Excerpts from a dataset

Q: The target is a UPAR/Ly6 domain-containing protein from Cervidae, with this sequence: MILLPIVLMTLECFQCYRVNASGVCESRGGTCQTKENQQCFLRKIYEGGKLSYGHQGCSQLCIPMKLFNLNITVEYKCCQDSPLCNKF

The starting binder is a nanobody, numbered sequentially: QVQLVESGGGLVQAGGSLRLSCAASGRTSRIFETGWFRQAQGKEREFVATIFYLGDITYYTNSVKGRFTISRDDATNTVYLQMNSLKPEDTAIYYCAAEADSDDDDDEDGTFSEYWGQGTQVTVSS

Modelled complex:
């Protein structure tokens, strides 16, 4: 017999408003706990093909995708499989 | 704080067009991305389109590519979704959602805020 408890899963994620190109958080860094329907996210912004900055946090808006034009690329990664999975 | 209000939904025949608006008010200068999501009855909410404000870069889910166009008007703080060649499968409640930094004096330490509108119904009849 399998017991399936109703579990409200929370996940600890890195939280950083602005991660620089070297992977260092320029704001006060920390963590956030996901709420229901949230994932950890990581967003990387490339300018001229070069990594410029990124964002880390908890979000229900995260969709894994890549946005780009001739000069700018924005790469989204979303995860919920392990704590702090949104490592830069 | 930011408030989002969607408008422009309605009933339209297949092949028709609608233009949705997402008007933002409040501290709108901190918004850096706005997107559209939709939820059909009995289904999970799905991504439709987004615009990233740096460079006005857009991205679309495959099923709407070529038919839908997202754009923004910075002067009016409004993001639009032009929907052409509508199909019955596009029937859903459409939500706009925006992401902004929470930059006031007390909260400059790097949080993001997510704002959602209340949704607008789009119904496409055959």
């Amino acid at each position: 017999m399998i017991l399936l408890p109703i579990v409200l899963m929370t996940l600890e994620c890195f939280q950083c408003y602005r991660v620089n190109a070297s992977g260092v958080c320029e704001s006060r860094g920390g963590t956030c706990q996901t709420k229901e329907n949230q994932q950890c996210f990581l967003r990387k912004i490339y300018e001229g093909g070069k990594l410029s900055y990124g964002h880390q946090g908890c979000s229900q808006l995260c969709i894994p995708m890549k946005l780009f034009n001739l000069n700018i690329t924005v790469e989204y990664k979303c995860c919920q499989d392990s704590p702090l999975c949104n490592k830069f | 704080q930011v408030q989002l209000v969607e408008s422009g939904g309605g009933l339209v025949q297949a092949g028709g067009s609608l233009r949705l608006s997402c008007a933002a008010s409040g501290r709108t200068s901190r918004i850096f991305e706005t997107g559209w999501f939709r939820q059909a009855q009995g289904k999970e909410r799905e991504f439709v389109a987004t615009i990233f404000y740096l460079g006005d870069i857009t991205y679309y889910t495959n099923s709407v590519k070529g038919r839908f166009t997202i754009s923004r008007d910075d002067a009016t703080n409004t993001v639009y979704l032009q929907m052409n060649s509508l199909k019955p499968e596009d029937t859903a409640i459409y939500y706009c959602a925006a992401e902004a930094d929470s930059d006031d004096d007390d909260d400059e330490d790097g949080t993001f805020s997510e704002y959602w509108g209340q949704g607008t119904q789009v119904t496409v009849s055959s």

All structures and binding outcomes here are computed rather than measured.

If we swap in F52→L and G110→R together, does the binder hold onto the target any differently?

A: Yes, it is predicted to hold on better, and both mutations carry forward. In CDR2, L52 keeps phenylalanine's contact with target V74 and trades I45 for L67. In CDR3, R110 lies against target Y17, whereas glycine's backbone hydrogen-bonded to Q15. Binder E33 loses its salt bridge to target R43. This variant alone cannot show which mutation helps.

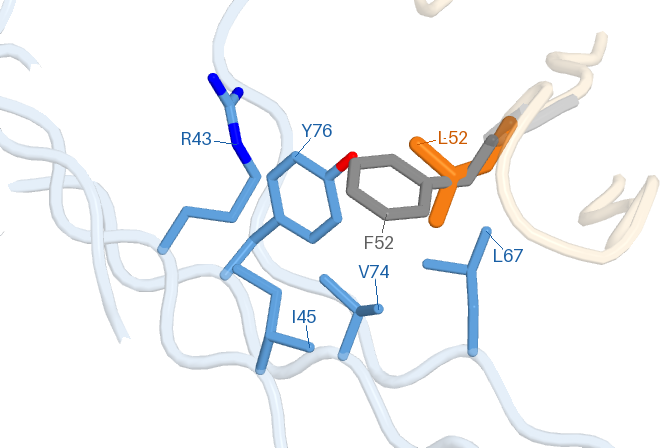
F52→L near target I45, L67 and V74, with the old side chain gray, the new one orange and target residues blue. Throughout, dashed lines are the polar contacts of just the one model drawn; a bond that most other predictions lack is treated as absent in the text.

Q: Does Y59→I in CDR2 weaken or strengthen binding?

**Problem requirements**
Go through the records and work out how many lines contain the string "binding". The answer should be that number alone.

**Solution to this task**
2